Stephen King defines talent this way: ‘you wrote something for which someone sent you a check . . . you cashed the check and it didn’t bounce . . . you then paid the light bill with the money.’ Considering that, for a frugal inhabitant of a tiny apartment, a light bill can be as cheap as $10, I applaud his generosity.
But what does King’s definition say about writers like John Kennedy Toole, author of A Confederacy of Dunces?
The editors at Simon and Schuster admired Toole’s writing, yet ultimately rejected his novel, because, as one of them put it: ‘your book really isn’t about anything.’ In 1969, after several failed attempts to revise his unpublished work, Toole committed suicide.
If we can’t define talent, how can possibly we know if we have it?
Defined strictly by dollars and cents, Toole, who failed to sell his novels, had no talent.
After Toole’s death, his mom passed the manuscript to the novelist Walker Percy, who shepherded the book through publication.

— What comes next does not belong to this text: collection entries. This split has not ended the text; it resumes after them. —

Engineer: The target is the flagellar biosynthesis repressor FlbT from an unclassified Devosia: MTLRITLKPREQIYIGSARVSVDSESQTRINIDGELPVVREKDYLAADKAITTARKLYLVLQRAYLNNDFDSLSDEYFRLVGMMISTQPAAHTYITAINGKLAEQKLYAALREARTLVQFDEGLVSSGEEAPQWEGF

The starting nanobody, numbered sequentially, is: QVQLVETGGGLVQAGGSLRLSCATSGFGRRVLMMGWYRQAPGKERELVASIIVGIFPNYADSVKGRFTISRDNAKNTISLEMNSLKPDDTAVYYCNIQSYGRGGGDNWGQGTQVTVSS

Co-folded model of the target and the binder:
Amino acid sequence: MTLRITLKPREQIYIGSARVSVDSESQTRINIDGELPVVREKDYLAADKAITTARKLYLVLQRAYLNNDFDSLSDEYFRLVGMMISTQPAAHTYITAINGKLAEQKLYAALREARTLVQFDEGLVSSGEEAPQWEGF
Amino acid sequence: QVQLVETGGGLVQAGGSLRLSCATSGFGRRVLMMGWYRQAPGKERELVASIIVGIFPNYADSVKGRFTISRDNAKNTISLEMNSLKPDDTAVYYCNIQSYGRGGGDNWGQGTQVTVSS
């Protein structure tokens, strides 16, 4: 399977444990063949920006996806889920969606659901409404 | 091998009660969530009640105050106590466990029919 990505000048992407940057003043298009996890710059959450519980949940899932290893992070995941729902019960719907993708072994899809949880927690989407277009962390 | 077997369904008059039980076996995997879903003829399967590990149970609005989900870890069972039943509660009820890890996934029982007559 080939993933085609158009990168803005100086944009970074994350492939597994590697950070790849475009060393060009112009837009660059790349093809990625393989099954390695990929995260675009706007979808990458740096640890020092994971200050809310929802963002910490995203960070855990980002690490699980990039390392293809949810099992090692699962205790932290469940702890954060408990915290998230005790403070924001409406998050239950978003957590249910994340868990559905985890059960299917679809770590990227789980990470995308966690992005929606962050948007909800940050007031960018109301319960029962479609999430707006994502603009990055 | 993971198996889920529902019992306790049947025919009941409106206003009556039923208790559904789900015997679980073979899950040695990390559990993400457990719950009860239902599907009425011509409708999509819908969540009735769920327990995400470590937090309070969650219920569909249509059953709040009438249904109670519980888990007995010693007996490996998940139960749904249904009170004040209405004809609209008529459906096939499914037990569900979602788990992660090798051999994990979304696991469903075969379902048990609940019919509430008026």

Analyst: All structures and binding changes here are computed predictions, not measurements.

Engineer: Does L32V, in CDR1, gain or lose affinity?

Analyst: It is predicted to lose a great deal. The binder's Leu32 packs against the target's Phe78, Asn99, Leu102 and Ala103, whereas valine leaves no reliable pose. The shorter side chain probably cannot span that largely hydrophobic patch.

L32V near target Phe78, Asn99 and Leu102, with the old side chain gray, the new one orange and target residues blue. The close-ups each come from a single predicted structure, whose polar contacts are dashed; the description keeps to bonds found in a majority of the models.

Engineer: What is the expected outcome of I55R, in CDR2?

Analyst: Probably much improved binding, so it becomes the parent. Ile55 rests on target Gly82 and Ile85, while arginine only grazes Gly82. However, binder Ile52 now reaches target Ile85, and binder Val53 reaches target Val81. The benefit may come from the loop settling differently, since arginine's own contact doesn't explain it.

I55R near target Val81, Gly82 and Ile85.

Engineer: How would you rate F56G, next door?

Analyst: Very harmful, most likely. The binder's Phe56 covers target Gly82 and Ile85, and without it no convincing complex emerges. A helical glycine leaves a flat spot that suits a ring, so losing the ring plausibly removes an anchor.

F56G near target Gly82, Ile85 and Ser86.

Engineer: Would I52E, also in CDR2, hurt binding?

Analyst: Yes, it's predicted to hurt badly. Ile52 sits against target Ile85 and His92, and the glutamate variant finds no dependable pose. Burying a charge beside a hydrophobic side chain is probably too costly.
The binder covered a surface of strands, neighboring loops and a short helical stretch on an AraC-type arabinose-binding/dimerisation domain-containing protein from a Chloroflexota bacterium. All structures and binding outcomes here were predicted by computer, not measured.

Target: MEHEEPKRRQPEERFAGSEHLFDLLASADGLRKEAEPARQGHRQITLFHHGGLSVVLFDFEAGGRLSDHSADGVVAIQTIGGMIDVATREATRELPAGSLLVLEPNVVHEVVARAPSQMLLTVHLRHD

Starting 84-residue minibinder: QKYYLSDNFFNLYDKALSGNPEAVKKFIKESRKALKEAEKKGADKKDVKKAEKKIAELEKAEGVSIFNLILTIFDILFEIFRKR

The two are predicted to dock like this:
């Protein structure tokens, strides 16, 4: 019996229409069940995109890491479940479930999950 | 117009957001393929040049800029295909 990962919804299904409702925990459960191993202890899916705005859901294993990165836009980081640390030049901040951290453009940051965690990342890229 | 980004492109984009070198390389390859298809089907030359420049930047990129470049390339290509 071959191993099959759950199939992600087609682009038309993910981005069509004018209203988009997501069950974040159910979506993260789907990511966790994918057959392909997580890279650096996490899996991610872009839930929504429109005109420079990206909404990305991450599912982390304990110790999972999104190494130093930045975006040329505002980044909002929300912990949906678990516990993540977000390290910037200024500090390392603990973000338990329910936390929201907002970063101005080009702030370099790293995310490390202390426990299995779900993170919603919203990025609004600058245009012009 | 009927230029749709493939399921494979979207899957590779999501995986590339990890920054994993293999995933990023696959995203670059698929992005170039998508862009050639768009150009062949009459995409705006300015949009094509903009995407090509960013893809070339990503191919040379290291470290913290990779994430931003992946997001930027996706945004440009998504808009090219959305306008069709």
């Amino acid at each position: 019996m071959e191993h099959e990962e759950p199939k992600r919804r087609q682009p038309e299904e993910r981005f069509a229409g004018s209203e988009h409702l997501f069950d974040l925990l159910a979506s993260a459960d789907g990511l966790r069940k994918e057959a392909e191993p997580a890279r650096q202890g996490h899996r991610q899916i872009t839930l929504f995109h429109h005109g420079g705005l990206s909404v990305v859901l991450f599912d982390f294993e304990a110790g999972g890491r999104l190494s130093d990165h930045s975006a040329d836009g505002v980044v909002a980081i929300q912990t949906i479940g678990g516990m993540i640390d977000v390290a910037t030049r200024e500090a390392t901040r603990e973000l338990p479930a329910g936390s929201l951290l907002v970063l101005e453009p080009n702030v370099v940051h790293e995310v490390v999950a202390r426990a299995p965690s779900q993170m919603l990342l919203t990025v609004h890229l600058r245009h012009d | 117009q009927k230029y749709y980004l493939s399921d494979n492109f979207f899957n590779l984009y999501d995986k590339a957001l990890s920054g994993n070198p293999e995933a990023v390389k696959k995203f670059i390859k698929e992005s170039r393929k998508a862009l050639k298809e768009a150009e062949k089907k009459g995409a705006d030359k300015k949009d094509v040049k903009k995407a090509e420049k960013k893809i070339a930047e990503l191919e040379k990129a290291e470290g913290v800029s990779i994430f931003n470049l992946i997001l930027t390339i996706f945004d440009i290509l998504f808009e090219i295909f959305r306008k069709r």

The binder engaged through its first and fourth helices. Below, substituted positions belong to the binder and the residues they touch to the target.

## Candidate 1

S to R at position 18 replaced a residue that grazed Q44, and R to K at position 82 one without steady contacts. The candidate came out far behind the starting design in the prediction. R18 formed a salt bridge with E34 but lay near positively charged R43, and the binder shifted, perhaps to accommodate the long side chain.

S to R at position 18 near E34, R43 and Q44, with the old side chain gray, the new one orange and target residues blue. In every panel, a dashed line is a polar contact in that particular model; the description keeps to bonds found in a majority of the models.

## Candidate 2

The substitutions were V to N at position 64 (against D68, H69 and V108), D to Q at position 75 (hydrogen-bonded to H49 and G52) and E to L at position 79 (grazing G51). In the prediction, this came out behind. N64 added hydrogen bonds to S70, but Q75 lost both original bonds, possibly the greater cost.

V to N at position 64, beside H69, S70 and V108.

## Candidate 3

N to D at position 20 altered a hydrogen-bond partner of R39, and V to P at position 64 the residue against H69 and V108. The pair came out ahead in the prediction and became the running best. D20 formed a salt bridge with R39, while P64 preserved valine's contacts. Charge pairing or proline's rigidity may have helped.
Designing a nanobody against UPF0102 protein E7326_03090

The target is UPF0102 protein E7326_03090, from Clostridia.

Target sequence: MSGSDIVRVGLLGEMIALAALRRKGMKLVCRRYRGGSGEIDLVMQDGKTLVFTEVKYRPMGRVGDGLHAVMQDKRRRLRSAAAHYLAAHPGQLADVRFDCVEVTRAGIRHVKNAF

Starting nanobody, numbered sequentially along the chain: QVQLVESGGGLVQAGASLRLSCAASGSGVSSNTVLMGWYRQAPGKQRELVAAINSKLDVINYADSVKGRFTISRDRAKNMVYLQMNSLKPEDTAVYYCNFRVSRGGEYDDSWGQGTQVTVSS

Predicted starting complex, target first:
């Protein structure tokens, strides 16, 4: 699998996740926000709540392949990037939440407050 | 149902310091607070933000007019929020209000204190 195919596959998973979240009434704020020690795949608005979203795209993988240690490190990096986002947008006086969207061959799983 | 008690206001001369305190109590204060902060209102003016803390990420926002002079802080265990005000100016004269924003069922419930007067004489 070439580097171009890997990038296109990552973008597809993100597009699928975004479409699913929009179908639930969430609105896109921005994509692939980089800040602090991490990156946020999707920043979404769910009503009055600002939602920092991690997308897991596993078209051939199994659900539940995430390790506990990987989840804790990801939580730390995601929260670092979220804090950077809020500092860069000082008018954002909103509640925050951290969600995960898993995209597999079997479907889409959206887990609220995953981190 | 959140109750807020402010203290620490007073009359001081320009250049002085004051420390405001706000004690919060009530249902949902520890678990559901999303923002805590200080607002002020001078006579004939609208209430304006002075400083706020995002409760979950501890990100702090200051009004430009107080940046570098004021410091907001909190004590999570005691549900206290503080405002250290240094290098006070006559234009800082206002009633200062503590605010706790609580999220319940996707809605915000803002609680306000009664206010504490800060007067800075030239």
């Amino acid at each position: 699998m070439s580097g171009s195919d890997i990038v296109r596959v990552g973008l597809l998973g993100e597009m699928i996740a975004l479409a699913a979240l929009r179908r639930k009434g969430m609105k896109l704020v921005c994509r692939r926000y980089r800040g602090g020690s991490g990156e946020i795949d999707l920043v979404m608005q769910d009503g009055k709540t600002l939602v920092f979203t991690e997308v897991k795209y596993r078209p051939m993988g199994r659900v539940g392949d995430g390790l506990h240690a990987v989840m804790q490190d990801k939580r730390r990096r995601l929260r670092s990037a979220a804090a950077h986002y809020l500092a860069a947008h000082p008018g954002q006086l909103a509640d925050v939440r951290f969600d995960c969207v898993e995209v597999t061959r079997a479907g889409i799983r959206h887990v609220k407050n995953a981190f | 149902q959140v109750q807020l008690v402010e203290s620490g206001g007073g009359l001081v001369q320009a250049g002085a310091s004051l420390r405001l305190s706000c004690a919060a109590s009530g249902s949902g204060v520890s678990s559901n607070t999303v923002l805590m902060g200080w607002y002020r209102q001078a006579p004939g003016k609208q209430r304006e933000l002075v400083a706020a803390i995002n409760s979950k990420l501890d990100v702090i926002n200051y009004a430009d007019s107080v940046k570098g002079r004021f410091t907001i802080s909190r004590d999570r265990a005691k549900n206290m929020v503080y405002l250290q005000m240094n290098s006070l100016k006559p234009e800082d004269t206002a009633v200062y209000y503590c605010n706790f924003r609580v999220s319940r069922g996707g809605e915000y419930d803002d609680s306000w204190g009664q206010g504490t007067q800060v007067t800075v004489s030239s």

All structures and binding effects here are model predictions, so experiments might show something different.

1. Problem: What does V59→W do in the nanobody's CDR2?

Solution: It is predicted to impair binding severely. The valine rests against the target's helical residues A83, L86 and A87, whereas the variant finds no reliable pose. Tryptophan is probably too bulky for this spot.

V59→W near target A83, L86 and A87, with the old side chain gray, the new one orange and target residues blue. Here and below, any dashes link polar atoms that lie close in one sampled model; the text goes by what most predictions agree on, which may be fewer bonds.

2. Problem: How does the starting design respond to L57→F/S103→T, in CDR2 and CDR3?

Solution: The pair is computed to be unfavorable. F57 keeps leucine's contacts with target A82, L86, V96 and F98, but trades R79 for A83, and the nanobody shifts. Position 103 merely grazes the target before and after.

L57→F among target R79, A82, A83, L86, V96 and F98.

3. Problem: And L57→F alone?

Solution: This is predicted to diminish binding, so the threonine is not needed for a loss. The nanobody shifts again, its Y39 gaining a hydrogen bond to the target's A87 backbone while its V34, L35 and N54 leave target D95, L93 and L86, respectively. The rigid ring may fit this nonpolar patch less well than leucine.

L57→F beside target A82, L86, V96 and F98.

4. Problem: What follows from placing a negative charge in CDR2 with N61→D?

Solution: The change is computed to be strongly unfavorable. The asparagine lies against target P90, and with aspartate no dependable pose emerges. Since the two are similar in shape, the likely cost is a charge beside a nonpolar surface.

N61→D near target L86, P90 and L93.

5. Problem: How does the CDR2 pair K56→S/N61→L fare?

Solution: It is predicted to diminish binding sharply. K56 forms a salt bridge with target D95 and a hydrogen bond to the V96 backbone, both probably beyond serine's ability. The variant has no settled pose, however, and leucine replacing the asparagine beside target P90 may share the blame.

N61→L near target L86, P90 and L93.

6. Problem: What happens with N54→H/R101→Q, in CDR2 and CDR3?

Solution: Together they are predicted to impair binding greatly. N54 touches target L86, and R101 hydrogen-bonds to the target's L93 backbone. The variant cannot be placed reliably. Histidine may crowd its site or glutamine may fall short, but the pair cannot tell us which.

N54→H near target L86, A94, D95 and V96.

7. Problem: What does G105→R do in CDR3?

In 1981, A Confederacy of Dunces won the Pulitzer Prize. The book has sold 2 million copies and been translated into 18 languages.
So, Toole had-what?-posthumous talent? This anecdote might be humorous, if not for the fact that so many writers buy into this or other, equally spurious, definitions of talent.
Who but artists are judged on the basis of whimsy or taste? No wonder we’re insecure.
One Percent Inspiration, Ninety-nine Percent Perspiration
Thomas Edison said: genius (talent) is one percent inspiration and ninety-nine percent perspiration.
I like Edison’s definition. Genius is a birthright, after all, beyond our control. Perspiration-now, that’s a matter of choise. Equating talent with hard work motivates me; it puts me in charge of my future.
One of my grad school professors used to tell this story: A woman, an inch from having been rejected-talentless, in the view of the committee pressured to admit her-busted her butt for three years, and emerged as the finest writer in the program. Work hard and you can do anything.
Sure, a facility with language or other natural ability may shoot a determined, hard-working writer into the stratosphere. But without hard work, even the writing equivalent of Einstein will go nowhere.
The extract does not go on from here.